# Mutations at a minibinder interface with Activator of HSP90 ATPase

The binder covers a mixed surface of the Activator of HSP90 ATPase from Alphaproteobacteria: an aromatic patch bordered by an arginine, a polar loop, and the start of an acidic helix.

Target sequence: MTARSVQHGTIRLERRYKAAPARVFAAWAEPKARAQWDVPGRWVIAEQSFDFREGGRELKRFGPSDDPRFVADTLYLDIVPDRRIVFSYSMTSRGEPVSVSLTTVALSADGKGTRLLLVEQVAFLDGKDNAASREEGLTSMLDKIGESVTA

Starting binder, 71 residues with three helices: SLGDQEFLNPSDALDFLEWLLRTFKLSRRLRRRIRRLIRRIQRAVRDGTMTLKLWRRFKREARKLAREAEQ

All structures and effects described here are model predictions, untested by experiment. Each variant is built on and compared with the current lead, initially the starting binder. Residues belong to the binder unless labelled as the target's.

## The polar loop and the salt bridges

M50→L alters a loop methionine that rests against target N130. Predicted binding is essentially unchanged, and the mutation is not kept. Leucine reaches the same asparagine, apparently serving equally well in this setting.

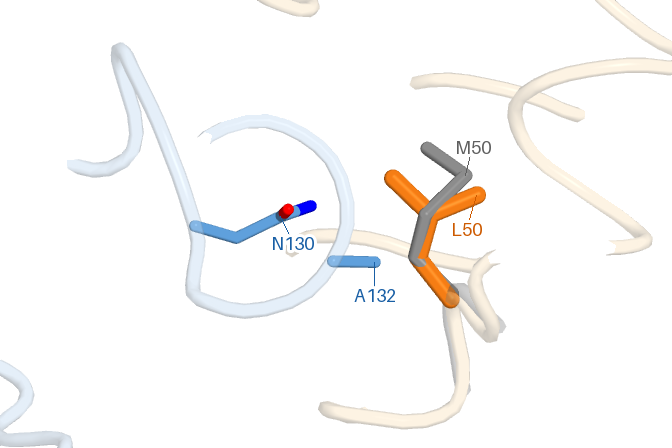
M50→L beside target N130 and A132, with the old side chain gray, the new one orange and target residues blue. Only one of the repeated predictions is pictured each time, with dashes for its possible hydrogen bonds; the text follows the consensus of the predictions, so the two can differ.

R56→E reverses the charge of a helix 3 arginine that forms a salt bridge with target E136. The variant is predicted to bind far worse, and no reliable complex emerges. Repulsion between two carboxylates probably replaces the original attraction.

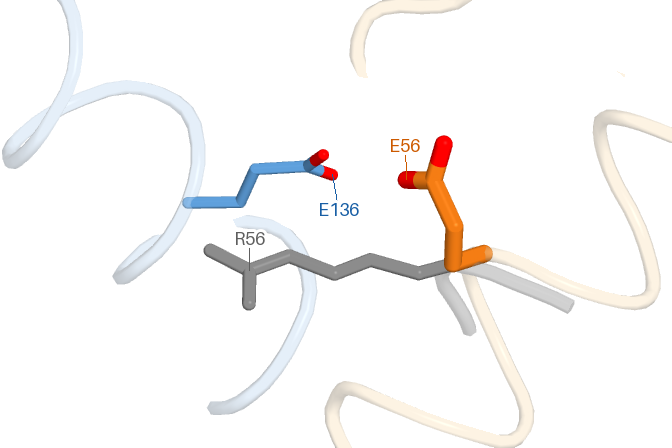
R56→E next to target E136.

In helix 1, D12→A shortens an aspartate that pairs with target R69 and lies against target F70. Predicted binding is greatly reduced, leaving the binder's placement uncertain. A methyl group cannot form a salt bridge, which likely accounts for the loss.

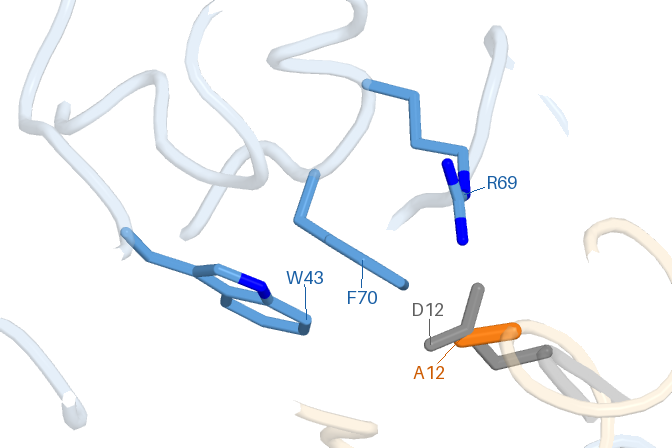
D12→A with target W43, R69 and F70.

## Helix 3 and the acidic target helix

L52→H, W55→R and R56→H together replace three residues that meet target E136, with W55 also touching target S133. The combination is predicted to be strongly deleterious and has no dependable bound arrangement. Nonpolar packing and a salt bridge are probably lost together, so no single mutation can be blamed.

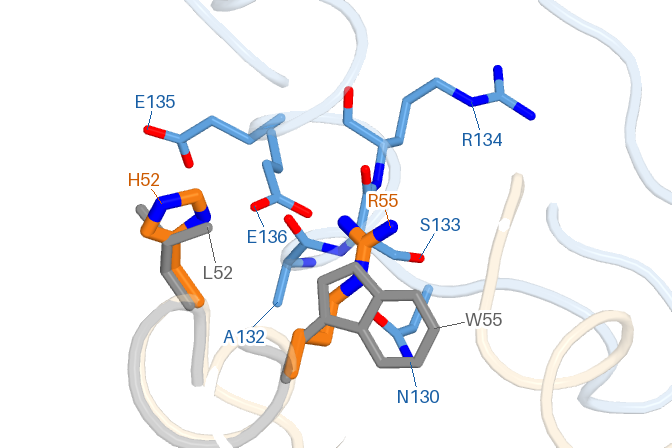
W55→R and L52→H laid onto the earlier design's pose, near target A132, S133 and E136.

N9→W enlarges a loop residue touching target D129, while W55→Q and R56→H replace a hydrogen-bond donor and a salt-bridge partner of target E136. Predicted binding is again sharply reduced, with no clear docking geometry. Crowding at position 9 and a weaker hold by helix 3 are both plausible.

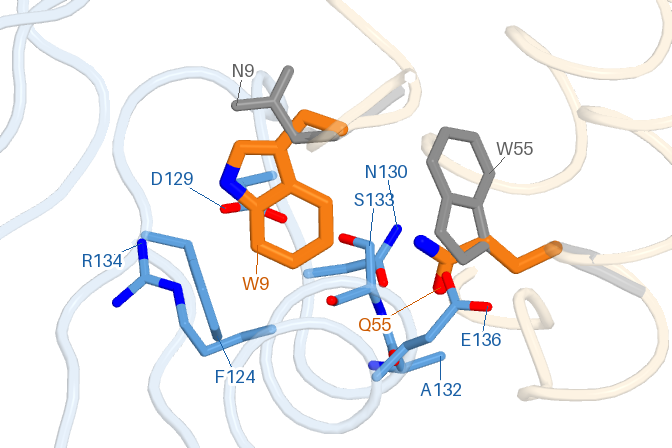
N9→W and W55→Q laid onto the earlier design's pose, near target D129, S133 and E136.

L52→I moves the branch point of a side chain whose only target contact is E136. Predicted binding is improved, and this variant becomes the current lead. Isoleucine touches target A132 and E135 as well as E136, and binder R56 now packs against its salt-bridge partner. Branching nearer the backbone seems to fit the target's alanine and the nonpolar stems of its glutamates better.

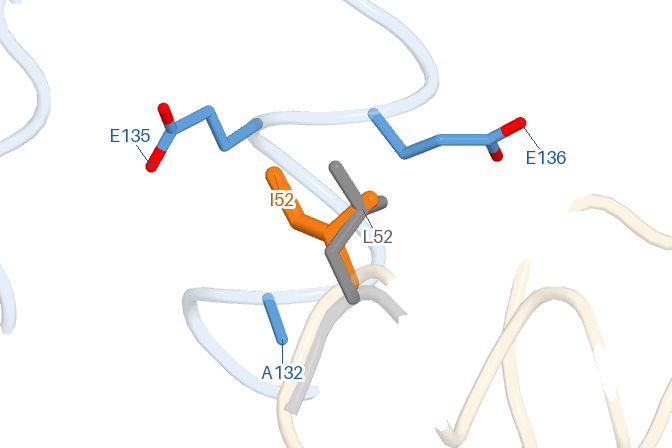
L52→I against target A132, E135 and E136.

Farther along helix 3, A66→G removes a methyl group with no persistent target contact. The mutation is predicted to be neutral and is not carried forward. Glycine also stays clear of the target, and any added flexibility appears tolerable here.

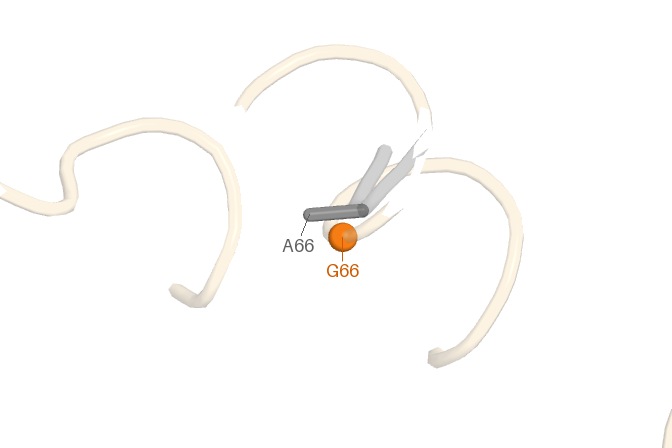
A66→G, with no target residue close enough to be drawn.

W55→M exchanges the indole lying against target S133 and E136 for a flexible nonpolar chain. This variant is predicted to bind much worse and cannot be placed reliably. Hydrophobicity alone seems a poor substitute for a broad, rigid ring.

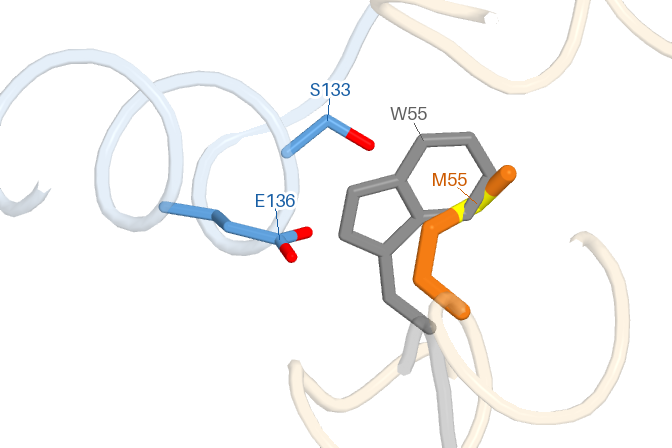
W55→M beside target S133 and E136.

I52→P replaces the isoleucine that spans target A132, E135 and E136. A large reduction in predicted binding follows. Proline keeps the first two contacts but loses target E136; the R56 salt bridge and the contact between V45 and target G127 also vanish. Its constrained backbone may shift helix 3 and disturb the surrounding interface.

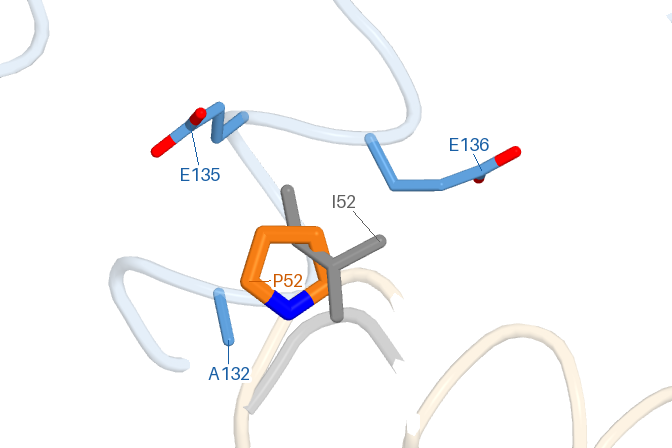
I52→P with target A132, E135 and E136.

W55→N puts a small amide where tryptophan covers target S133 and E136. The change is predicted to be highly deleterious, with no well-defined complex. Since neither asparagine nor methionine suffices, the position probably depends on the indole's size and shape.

◆ ◆ ◆ ◆

Aim of the exercise: Could you report every line of the material that contains the string "cannot"?

Answer space:
In helix 1, D12→A shortens an aspartate that pairs with target R69 and lies against target F70. Predicted binding is greatly reduced, leaving the binder's placement uncertain. A methyl group cannot form a salt bridge, which likely accounts for the loss.
W55→M exchanges the indole lying against target S133 and E136 for a flexible nonpolar chain. This variant is predicted to bind much worse and cannot be placed reliably. Hydrophobicity alone seems a poor substitute for a broad, rigid ring.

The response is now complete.